秦小宝来送男装,这衣服肯定是让他娘做的,银子要给也要表示下谢意。
日后若是真能出去,说不定还会麻烦到他,有来有往打好关系也不用那么刻板,所有事都用钱算。
收好了香囊和银子,苏绾出去跟陈良妃说了声,快步走出禅院,跟着小沙弥下山去见秦小宝。
陈良妃不会去翻她的东西,这点微小的信任还是有的。
走到大殿下方,苏绾一眼看到等在台阶上的秦小宝,唇角弯了弯,回头跟那小沙弥说了声谢谢,加快脚步下去。
秦小宝的速度倒是挺快,这才第三天就告假出宫找来了。可惜她和所有妃子一样被困在这山上,哪儿都去不了。
徐贵妃倒是也没来作妖。
也有可能她是在等待时机,毕竟一到福安寺就出事,还是太惹眼了。
苏绾过了小径,见秦小宝看过来赶紧挥手。
秦小宝嘿嘿笑起来,三步并两步跃上台阶朝她跑来,映着朝阳的脸庞俊朗生动,活力十足。
“谢谢秦大哥。

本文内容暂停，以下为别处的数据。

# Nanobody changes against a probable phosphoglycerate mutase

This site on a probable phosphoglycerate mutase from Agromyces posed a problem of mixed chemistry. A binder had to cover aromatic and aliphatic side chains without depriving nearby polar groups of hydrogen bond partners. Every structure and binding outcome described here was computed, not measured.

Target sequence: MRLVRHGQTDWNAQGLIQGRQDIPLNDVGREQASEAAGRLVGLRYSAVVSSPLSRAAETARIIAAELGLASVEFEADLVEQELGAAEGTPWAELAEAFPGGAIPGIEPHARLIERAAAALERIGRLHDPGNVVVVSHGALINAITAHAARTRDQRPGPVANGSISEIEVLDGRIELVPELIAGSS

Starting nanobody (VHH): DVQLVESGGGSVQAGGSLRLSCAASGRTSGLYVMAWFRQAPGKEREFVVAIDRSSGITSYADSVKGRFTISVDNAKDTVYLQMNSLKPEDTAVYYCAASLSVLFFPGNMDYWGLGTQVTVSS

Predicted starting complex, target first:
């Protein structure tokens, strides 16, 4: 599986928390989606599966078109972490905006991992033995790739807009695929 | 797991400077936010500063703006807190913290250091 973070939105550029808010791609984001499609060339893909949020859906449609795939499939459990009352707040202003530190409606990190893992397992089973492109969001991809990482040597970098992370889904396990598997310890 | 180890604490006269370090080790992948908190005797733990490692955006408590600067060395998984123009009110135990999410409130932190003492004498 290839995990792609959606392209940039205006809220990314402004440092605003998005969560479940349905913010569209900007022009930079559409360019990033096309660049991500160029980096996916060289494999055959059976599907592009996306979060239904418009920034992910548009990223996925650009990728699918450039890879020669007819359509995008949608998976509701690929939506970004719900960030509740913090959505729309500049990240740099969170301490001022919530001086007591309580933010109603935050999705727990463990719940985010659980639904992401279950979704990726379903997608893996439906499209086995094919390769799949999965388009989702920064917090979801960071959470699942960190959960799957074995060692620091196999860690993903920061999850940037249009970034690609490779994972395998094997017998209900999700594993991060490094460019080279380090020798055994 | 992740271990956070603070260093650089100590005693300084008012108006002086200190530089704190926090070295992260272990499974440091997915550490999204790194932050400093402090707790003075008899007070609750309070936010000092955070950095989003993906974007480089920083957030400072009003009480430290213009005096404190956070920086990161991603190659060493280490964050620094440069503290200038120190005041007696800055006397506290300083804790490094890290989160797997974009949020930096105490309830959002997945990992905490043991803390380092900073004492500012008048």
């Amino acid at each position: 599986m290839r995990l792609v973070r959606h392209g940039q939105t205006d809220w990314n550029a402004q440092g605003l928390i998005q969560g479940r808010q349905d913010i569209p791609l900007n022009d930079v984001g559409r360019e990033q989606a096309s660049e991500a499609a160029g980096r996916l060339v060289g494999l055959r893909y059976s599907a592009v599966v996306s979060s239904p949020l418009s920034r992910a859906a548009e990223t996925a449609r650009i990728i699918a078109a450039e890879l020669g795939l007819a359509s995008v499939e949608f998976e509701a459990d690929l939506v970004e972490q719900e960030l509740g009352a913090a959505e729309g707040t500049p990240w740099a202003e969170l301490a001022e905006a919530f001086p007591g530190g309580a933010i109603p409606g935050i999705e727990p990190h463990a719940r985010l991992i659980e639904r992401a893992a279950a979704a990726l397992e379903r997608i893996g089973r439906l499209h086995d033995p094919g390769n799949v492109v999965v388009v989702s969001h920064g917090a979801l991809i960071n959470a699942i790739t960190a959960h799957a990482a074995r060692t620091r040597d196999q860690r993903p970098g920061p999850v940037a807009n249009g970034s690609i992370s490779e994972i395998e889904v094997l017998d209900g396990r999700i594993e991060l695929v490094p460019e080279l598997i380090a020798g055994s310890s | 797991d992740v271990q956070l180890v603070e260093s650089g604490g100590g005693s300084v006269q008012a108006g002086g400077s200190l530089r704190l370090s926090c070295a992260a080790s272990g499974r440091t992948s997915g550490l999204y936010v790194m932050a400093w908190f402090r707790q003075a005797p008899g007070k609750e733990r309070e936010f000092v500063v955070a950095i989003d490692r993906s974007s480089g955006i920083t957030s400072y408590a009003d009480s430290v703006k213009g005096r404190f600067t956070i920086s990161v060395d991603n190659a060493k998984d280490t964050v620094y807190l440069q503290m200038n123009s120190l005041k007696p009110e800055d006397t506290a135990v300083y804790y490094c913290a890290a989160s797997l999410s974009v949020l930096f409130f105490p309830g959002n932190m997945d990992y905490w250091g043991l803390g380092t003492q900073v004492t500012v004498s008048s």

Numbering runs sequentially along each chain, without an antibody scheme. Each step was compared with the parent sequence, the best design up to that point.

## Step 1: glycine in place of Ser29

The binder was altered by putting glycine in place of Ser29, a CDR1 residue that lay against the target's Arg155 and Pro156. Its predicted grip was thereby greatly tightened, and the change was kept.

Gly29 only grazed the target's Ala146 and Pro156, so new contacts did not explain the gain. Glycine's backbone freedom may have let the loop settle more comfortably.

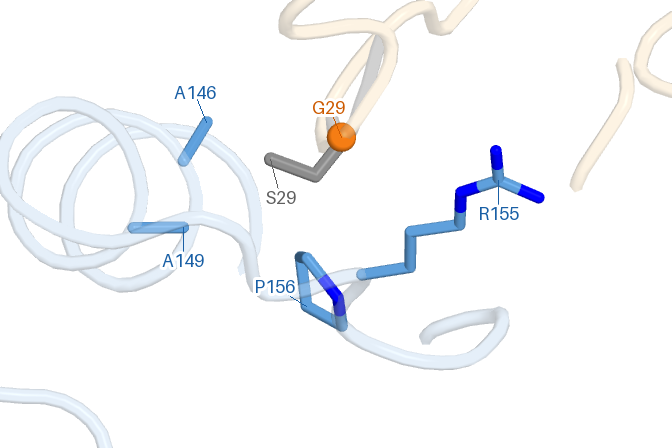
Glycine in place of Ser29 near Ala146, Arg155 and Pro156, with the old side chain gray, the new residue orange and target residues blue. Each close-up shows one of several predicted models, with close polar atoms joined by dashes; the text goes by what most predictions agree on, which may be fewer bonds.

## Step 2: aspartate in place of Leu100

”苏绾压低嗓音说了句,转头往附近的亭子里走,“我可能出不去,侍卫很多,晚课结束后就不能随意走动了。”
“中元节福安寺有法会,你可以趁着人多没人注意时回汴京,就是不能久待。”秦小宝放轻了嗓音,脸上挂着笑坐下,“我让我娘给你准备的衣裳,可能不是太合身,你将就一些。”
“谢谢秦大哥帮我想得这么周到。”苏绾脸上绽开笑容,拿出银子和香囊递过去,“银子是买料子的钱,香囊是送给大娘礼物,辛苦她老人家了。”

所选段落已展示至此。